Он подумал и продолжал:
– Странная была жизнь. Все время нас радовали. Только и делали, что радовали, а мы и не замечали этого. Каждая пуговица вашего платья из кожи вон лезла, чтобы быть красивой. Самая мелкая ерунда – ушко у иголки – ну какие к нему можно предъявлять требования? Лишь бы нитка влезла, вот и все. Так ведь и эта, самая ничтожная из ничтожных, деталь нашего обихода считала своим долгом хоть позолотиться что ли вам на радость. Или какая-нибудь пыльная тряпка, которая фабриковалась-то именно для этого самого унизительного дела – вытирать собою пыль – и та не отказала себе в возможности украситься каким-то красным бордюрчиком с бурыми квадратиками – а все для вас, для вашей радости. И видели-то вы ее может быть раз в год, когда зазевавшаяся прислуга забывала ее в углу на этажерке, и вы сердито швыряли ее ногой в коридор; а вот для этого самого момента и разукрасили ее на фабрике: художник сочинял рисунок – красивый бордюрчик с бурыми квадратами, мастер подбирал краски, и, если своих подходящих не находилось – выписывал их из-за границы, хлопотал, платил пошлины, прятал проект от конкурентов. А потом ткачи работали, высчитывали нитки, чтобы тряпка вышла не какая-нибудь, а рисунчатая, потом рабочие бастовали, потом их усмиряли, и все для того, чтобы удалась пыльная тряпка отечеству на славу, нам на утешение.
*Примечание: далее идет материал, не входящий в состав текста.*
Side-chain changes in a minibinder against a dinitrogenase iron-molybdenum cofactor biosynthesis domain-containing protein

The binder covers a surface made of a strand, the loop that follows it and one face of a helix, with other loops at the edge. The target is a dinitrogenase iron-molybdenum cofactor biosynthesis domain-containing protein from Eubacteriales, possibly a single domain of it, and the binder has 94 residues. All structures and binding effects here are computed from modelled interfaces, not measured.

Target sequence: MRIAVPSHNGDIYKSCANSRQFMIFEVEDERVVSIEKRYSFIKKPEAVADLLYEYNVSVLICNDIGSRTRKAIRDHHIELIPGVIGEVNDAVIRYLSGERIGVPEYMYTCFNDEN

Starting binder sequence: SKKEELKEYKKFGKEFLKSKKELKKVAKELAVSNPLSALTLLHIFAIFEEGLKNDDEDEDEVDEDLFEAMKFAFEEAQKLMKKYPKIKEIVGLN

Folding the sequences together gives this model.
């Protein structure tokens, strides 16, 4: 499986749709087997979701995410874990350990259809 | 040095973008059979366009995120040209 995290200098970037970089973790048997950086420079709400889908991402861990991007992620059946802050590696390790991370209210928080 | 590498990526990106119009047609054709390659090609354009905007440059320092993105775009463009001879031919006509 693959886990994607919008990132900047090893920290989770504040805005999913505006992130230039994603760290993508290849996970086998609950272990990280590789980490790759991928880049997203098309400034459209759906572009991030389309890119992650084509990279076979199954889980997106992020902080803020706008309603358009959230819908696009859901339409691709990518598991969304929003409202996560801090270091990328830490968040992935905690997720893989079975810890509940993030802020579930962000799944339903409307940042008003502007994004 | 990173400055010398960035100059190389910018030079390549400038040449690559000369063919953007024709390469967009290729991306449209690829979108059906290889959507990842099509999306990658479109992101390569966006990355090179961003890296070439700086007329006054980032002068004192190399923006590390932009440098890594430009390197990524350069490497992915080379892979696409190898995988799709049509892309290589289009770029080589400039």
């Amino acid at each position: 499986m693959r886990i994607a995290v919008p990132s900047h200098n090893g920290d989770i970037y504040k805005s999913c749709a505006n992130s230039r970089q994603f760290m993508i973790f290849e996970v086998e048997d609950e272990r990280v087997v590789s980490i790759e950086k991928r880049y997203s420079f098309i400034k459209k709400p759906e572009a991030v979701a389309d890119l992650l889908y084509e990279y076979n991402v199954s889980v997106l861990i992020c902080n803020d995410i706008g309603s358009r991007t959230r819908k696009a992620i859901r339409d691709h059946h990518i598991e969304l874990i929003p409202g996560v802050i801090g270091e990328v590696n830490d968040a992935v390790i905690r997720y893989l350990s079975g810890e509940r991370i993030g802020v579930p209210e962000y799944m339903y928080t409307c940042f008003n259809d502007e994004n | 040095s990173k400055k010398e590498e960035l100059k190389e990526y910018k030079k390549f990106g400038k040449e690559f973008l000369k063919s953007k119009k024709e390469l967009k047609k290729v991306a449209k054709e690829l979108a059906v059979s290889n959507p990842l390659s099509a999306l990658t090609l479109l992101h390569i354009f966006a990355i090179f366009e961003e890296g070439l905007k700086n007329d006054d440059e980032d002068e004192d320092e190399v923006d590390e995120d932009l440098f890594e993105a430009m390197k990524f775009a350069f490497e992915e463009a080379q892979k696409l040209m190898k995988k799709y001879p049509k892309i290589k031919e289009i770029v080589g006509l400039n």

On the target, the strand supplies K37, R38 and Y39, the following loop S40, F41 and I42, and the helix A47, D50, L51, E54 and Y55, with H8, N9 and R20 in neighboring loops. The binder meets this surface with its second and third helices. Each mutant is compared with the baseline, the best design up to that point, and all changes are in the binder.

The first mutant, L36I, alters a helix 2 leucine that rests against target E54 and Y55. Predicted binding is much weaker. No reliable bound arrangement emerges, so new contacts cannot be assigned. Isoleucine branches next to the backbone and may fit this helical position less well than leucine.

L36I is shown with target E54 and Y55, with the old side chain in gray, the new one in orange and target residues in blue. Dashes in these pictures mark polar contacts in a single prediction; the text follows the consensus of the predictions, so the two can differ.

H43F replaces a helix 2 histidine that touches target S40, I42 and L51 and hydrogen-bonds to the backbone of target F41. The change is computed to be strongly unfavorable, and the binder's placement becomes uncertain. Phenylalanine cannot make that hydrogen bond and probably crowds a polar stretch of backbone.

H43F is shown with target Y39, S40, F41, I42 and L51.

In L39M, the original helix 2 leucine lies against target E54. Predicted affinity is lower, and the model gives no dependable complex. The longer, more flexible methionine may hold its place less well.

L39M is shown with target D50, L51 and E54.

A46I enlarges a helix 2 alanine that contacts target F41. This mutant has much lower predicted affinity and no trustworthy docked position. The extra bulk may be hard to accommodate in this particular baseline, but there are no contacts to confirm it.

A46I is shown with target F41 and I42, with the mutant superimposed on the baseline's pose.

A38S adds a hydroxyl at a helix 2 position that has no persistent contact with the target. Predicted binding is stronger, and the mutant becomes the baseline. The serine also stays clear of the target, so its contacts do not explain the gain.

– Стекол скоро совсем не будет. Половина окон в городе досками забита. Во время революций больше всего стекла страдают. Теперь, говорят, в России стекла хватит ровно на один переворот, и кончено. Будем жить без стекла. Сначала трудно будет, потом привыкнем и забудем, что за стекло такое было. Начнем вспоминать, детям рассказывать: твердое, прозрачное, финикияне выдумали; все через него видно, а насквозь пройти не пускает. Прямо чудо из чудес. Дети послушают и перестанут нас уважать – зачем врем без толку.
Сколько неисчислимых радостей было у нас! Сколько чудес!
Зонтики, зубные щетки (их давным-давно уже нет!), спички (и их нет).
– Спички – это были такие чудесные палочки. Если потрешь эту палочку о шершавую поверхность, то на конце ее появлялся огонь. Из этой маленькой палочки каждый мог добыть и свет, и тепло. В каждой жил сухой огонек. Кто хотел, мог хоть полный карман набить себе таких огоньков. Люди носили огоньки с собой в коробке, и никто не удивлялся – скучно жили, не понимали своей радости…
Вот живу теперь в стране больших и малых чудес и снова привыкла к ним, и не чувствую, что в них радость.
Только когда вижу карандаш, простой карандаш номер второй, вспоминаю я о том моем совдепском последнем и думаю:
– Какой ты красивый, шестигранный, душистый! Как можно не замечать тебя и всех тех милых маленьких чудес, которые живут с нами и радуют нас, и умирают там в Совдепии. Неужели уже забыли тебя там, и дети только во сне вспоминают удивительное имя твое – «ка-ран-даш»!